#### DATASET EXTRACT ####
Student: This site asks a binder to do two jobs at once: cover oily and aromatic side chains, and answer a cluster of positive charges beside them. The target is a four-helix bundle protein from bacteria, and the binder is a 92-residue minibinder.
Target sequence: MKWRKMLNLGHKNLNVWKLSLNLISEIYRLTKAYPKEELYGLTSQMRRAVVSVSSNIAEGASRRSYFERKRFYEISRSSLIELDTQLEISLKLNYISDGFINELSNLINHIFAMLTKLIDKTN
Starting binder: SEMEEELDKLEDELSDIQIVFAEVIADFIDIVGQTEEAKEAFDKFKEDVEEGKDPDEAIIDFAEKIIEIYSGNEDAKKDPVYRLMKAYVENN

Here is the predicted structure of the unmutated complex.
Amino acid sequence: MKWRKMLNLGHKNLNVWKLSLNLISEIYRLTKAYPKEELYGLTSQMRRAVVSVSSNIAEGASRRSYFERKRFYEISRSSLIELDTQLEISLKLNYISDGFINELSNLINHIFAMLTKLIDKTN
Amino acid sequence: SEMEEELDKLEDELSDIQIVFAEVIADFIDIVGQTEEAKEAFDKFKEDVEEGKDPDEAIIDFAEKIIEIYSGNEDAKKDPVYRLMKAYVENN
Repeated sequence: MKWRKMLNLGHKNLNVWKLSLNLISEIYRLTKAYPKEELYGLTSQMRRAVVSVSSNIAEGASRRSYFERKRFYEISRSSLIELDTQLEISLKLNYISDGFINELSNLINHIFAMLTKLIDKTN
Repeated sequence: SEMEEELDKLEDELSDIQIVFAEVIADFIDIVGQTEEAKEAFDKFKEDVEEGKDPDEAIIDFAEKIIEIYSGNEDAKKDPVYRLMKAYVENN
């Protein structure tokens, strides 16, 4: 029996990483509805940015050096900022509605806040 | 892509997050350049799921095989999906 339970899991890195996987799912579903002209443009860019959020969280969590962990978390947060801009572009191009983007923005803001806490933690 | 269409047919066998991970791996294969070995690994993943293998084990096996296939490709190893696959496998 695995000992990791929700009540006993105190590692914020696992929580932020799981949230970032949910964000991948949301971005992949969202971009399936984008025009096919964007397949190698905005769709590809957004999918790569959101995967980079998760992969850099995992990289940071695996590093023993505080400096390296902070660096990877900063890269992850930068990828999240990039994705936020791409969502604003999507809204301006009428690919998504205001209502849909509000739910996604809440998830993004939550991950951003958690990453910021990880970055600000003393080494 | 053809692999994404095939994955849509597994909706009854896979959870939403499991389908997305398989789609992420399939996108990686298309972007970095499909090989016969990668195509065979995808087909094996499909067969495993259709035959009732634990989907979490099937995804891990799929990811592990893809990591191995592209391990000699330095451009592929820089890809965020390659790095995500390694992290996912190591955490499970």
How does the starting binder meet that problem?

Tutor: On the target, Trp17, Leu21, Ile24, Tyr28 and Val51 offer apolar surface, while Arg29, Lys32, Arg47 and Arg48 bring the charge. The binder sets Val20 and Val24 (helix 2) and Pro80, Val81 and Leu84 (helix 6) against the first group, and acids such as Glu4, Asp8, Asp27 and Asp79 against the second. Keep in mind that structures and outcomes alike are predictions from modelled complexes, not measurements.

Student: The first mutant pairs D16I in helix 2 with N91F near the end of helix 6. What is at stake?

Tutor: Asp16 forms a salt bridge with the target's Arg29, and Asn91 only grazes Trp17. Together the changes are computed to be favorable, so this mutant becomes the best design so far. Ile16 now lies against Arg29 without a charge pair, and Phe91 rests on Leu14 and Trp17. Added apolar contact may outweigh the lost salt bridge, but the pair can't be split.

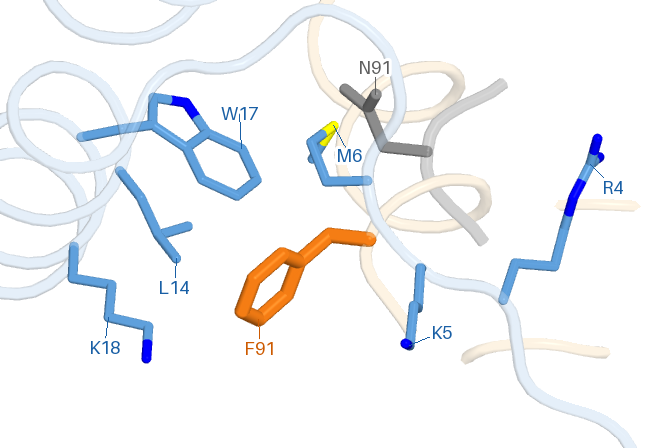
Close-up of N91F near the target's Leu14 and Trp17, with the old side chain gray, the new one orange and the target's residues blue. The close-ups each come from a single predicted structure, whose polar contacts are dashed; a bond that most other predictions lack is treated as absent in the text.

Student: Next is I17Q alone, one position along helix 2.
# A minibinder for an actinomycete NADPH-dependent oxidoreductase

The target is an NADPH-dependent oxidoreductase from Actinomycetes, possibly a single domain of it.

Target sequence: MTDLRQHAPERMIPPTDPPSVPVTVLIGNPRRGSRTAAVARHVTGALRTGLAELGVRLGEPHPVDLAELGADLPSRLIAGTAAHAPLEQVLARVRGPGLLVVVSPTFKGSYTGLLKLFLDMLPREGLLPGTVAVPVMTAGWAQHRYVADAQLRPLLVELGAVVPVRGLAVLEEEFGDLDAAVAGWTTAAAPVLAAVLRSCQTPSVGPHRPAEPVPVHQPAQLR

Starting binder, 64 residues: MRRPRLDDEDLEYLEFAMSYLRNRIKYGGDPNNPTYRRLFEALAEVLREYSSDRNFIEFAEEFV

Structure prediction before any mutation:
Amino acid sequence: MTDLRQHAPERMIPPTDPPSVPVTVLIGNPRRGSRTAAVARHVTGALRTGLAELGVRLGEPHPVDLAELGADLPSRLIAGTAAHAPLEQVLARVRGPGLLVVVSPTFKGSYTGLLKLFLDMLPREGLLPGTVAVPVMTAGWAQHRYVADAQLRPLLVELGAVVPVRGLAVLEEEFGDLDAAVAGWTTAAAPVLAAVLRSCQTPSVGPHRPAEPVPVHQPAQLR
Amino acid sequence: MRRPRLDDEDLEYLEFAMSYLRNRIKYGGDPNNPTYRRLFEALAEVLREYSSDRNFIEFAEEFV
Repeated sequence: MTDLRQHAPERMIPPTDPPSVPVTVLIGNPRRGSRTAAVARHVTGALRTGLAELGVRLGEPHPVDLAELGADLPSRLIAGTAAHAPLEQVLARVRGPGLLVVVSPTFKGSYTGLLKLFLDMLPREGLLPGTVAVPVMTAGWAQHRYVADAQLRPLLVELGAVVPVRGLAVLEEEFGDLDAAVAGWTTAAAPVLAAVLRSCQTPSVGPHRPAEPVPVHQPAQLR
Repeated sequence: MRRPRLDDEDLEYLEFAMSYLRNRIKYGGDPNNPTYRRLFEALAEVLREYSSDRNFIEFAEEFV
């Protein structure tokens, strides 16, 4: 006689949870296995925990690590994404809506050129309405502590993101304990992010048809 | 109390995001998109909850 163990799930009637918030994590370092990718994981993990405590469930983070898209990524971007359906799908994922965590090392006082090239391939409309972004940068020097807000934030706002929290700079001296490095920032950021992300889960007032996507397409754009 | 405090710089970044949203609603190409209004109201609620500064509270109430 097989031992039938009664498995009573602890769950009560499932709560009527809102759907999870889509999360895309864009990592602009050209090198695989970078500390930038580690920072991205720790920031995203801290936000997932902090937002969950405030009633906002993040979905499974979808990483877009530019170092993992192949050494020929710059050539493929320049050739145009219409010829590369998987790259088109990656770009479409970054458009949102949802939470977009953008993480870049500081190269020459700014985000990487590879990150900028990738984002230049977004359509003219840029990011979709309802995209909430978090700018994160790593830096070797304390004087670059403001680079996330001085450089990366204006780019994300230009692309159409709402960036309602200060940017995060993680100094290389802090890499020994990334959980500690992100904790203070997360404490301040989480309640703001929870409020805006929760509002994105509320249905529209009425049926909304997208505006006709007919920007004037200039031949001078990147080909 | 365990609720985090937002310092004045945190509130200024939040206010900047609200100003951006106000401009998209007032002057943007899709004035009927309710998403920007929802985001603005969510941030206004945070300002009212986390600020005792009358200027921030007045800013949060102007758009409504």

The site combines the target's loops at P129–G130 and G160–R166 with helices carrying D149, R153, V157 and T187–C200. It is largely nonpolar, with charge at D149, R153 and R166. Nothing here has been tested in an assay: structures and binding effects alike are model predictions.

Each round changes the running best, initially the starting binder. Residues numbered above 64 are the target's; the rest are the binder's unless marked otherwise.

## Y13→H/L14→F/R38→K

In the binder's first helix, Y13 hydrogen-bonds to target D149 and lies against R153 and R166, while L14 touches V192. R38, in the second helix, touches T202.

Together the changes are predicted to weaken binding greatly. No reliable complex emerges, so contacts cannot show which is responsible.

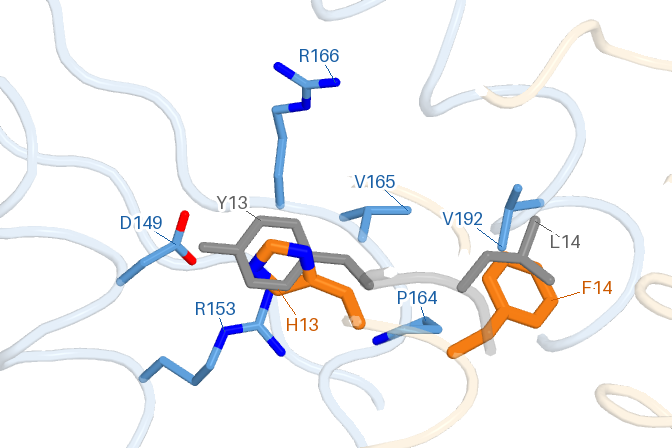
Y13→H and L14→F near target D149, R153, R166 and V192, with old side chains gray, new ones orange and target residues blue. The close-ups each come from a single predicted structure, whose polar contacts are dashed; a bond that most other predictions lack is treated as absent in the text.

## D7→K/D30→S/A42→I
####
EXERCISE REQUIREMENTS -
Quote the lines of the listing above that run from the line with "Y13→H and L14→F" through its last line, both included, and nothing else.

ANSWER SECTION -
Y13→H and L14→F near target D149, R153, R166 and V192, with old side chains gray, new ones orange and target residues blue. The close-ups each come from a single predicted structure, whose polar contacts are dashed; a bond that most other predictions lack is treated as absent in the text.

## D7→K/D30→S/A42→I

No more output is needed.